Moderna (MRNA -1.69%) is a growth stock that's had plenty of time in the limelight, but that doesn't mean it'd fit the exacting specifications of Warren Buffett. Berkshire Hathaway's portfolio isn't known for making speculative bets on biotech companies, and the Oracle of Omaha's penchant for reliable growth seems anathema to the industry as a whole, even when considering quality businesses like Moderna. 

But the situation of the coronavirus vaccine maker today isn't necessarily the same as what it'll be in the future, so let's investigate whether the Moderna of tomorrow might eventually fit Buffett's bill.

This isn't a Buffett stock right now

There are a few reasons why Warren Buffett would probably not want to invest in Moderna today. 

First, Buffett tends to eschew businesses that require a constant influx of research and development (R&D) spending to stay competitive. After all, that implies there's an ongoing R&D arms race with competitors, which squeezes margins and reduces the amount of capital left over to return to investors. And that's precisely Moderna's situation as it needs to stay ahead of other companies in its space, particularly direct competitors like BioNTech.

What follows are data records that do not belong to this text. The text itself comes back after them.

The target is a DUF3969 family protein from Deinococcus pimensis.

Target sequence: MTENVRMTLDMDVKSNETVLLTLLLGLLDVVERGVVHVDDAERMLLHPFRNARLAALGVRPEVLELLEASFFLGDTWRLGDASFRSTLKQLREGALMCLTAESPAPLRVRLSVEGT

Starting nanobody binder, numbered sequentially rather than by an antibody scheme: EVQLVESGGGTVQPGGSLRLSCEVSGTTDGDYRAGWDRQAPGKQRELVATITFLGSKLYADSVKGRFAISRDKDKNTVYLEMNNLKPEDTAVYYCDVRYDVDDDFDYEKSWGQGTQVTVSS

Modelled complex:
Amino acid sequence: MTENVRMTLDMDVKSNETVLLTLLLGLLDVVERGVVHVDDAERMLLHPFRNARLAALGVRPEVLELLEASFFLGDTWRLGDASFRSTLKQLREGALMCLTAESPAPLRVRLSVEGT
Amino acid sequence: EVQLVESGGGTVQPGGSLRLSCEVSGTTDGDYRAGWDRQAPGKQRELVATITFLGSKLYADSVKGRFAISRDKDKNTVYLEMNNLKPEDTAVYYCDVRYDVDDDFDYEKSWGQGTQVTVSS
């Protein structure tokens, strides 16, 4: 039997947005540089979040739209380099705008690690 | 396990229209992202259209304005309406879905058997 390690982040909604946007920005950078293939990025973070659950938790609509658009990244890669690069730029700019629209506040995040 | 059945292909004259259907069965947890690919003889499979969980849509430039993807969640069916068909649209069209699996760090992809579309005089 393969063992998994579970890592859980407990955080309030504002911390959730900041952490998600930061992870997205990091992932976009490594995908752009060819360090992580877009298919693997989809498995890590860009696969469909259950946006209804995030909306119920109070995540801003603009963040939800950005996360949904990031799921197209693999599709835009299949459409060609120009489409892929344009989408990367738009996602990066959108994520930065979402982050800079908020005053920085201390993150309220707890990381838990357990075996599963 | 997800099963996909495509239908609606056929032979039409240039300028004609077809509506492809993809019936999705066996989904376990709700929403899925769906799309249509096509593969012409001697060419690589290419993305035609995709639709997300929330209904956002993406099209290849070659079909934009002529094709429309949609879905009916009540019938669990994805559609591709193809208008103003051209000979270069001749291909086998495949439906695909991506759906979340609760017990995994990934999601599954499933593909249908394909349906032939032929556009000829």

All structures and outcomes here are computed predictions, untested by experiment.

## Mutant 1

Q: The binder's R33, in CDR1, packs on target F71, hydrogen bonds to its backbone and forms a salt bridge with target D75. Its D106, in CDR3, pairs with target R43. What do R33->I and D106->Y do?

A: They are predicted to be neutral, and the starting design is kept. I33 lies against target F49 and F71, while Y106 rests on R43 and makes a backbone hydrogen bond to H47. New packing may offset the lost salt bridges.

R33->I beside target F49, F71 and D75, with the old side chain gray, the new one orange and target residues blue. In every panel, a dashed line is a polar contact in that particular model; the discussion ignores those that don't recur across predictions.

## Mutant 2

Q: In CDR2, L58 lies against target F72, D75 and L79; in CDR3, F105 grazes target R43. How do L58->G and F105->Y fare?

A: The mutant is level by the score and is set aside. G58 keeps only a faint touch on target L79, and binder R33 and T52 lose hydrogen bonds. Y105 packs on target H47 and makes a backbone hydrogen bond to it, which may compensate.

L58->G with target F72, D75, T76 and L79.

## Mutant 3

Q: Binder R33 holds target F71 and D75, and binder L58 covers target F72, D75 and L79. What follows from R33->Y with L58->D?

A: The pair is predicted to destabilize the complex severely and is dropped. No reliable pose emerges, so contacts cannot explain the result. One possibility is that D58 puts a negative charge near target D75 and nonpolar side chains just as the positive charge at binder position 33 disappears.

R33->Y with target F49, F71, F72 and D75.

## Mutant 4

For instance, in 2022 Moderna spent $3.3 billion on R&D. BioNTech's were around $1.6 billion. So Moderna could probably simultaneously advance with more of its pipeline programs than BioNTech, but that state of affairs is contingent on spending, which is what Buffett would take issue with here. 

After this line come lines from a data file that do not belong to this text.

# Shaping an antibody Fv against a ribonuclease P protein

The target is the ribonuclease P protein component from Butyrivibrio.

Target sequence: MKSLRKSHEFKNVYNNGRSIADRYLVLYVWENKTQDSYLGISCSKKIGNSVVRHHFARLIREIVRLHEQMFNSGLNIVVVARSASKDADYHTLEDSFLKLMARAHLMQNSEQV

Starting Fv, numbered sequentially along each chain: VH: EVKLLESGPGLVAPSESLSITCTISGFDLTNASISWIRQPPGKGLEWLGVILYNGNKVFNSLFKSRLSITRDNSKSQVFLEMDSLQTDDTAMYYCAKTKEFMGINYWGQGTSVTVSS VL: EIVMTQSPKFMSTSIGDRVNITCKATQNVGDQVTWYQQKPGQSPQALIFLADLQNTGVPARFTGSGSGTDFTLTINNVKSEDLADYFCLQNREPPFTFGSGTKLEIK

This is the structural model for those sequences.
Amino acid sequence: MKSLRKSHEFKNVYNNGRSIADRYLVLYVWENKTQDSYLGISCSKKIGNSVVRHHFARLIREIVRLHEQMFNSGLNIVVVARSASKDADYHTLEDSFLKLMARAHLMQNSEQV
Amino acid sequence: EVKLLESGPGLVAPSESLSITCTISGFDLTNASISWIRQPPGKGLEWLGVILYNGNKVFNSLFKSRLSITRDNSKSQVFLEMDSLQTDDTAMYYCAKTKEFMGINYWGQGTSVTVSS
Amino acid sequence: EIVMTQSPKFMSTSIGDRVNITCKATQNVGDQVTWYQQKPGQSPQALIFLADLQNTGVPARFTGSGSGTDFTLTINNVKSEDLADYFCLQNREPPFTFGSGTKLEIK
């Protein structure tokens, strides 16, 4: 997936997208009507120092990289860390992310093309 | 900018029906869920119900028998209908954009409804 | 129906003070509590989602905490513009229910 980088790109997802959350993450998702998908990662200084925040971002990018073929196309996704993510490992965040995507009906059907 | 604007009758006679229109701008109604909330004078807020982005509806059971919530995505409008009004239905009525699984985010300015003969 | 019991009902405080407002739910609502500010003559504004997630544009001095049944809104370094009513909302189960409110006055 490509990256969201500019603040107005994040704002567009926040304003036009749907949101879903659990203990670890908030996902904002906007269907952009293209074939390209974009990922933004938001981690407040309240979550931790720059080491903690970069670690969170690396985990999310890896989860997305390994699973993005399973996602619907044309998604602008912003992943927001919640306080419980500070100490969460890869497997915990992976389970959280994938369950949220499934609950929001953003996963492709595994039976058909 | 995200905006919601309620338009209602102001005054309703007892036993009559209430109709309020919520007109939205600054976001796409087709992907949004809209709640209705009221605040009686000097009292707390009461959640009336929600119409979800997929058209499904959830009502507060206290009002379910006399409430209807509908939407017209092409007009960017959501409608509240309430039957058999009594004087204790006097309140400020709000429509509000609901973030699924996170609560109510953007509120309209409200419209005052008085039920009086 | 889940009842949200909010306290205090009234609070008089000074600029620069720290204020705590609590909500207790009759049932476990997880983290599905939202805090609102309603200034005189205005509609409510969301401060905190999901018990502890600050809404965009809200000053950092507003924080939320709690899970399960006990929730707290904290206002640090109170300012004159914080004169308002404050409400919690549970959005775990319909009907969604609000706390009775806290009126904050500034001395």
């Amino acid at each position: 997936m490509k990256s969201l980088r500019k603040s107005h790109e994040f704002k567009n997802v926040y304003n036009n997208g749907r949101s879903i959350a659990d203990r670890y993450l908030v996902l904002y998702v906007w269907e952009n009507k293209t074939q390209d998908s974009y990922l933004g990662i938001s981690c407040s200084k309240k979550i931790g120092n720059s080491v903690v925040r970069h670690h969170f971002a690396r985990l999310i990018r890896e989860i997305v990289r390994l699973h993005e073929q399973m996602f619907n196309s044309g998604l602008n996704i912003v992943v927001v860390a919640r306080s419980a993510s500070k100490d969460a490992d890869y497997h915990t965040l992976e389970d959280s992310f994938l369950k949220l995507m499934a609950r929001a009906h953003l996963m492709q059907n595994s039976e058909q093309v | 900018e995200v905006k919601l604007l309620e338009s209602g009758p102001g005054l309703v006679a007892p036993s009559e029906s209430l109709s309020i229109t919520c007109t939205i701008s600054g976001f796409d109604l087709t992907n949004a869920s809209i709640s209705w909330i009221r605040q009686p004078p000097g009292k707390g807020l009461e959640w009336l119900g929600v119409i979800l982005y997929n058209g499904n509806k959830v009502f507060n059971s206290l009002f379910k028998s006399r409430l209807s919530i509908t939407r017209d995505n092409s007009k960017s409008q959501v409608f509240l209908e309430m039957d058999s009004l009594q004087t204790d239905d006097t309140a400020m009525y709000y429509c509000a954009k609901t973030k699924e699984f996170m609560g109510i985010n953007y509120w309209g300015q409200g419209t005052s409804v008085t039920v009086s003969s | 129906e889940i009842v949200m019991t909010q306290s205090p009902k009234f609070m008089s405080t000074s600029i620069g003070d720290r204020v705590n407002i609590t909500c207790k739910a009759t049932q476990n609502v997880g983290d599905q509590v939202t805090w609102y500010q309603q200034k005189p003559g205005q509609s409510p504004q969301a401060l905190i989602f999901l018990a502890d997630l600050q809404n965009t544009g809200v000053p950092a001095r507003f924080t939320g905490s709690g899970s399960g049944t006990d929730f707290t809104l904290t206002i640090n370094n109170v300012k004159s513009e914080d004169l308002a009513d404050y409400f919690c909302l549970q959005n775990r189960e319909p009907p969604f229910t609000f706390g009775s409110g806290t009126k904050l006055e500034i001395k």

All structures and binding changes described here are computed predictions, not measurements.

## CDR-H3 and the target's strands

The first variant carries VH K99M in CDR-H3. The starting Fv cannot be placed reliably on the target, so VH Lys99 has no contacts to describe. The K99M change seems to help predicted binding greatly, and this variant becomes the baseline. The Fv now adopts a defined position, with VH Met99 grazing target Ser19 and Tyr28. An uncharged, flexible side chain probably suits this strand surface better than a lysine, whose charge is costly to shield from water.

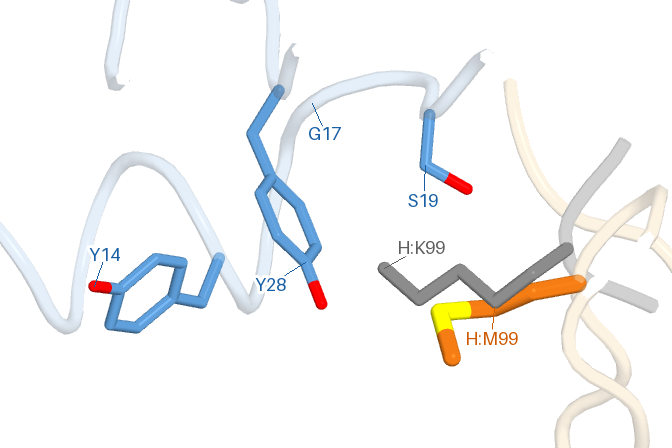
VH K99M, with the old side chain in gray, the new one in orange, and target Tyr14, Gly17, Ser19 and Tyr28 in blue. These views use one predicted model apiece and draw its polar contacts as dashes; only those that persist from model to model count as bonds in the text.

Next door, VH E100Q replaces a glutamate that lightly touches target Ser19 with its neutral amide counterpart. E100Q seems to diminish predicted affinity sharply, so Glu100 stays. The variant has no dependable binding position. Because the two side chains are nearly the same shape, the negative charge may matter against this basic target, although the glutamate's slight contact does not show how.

Second, and perhaps more importantly than the R&D arms race, is the simple fact that biotech stocks are risky. The Oracle of Omaha hates taking on undue risk, especially when that level of risk is consistent over time rather than falling after the company clears key hurdles. And with biotech companies developing new drugs, there's really not any way to de-risk the process. 

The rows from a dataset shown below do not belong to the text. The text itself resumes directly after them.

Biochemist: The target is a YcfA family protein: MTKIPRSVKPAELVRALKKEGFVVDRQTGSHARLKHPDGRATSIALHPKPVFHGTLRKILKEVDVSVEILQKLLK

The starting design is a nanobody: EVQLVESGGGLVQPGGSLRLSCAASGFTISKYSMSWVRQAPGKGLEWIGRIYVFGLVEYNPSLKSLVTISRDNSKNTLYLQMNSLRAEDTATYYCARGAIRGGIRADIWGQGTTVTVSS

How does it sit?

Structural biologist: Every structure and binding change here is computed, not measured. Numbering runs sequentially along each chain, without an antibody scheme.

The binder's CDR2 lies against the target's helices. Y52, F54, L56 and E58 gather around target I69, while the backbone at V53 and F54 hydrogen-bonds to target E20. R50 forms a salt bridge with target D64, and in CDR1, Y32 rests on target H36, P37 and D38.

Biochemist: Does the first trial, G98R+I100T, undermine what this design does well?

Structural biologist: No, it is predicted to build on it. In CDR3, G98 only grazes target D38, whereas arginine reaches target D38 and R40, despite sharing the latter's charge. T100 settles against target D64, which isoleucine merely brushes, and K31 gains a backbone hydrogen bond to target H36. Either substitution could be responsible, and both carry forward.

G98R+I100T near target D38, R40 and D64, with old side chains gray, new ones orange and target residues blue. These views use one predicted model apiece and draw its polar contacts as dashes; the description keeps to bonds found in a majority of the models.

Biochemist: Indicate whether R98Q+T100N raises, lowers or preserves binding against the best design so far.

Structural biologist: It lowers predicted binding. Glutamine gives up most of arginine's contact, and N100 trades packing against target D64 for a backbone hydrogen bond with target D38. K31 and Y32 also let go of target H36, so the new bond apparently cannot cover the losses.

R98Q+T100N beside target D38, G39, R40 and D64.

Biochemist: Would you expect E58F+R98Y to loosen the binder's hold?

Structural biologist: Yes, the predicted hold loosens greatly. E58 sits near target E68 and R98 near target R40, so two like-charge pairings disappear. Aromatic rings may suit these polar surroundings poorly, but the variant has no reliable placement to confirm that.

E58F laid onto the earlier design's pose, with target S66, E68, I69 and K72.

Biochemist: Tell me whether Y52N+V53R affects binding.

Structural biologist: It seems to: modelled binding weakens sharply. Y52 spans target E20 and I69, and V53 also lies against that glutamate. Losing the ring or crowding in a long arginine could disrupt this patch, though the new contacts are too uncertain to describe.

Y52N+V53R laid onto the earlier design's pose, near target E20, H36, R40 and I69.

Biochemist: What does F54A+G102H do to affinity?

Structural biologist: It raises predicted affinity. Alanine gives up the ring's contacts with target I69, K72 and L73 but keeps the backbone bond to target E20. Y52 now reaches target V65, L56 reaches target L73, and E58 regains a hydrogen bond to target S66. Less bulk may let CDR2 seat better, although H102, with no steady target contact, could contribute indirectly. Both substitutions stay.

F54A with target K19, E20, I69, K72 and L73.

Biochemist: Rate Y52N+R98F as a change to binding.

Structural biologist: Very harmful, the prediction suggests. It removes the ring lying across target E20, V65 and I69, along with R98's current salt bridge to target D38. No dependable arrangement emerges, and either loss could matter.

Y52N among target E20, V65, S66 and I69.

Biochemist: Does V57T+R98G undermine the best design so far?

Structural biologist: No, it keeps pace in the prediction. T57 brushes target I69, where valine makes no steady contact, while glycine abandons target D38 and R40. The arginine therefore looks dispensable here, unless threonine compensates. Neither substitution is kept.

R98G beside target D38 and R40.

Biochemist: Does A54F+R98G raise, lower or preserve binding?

Only 13.8% of new medicines entering phase 1 clinical trials end up getting regulatory approval for commercialization. Even some of the most carefully thought-out clinical trials can fail to demonstrate a candidate's benefits or safety.

Likewise, getting a drug commercialized is not any guarantee of a company's success as competitors are often angling to develop medicines for the same markets -- and their products might be shown to perform better for reasons that are well outside of management's control. None of those issues have much to do with Moderna specifically, but it's still victim to the same forces, and at risk of the same negative outcomes. 

Finally, Buffett probably would likely take issue with Moderna's lack of one of the competitive advantages that his favorite investments like Apple tend to have. Simply put, Moderna is never going to have a brand that attracts and retains customers since consumers rarely have much of a choice about which vaccine they get for a given indication. So it won't be able to defend its market share except by making superior products.

Nor can Moderna claim any technologies that slash its manufacturing or R&D costs or deliver superior safety or efficacy. Its competitors are largely in the same boat, and Buffett doesn't really tend to invest in them either.

...but it might be in the future

Despite the above, there is a possible path in which Moderna could conceivably become a minor Buffett holding. It starts and ends with the recurring revenue that it could potentially generate from its vaccinations and in-progress candidates for illnesses that will always be present, which is to say diseases like COVID, influenza, and respiratory syncytial virus (RSV), among others.

Moderna is making jabs for each of these three viruses, and it's also developing combination jabs that could ostensibly deal with all three at the same time. That would, in theory, mean people would only need to get one single vaccination to be protected annually against most of the common threats in their environment. If such a combination shot could actually lead to significant annual recurring revenue that would pay for the biotech's R&D expenses, it'd be a virtuous cycle that might attract Buffett to invest. 

Still, that outcome is a bit of a pipe dream at the moment. Moderna's sales of coronavirus shots are expected to fall sharply, and the steady level of long-term sales it'll get is unknown. Even if the long-term appeal of its shots is quantified in the next few years, don't expect Warren to invest until it's clear how earnings might expand consistently as a result of that appeal. Until then, you could probably buy a few shares of Moderna even if Buffett wouldn't.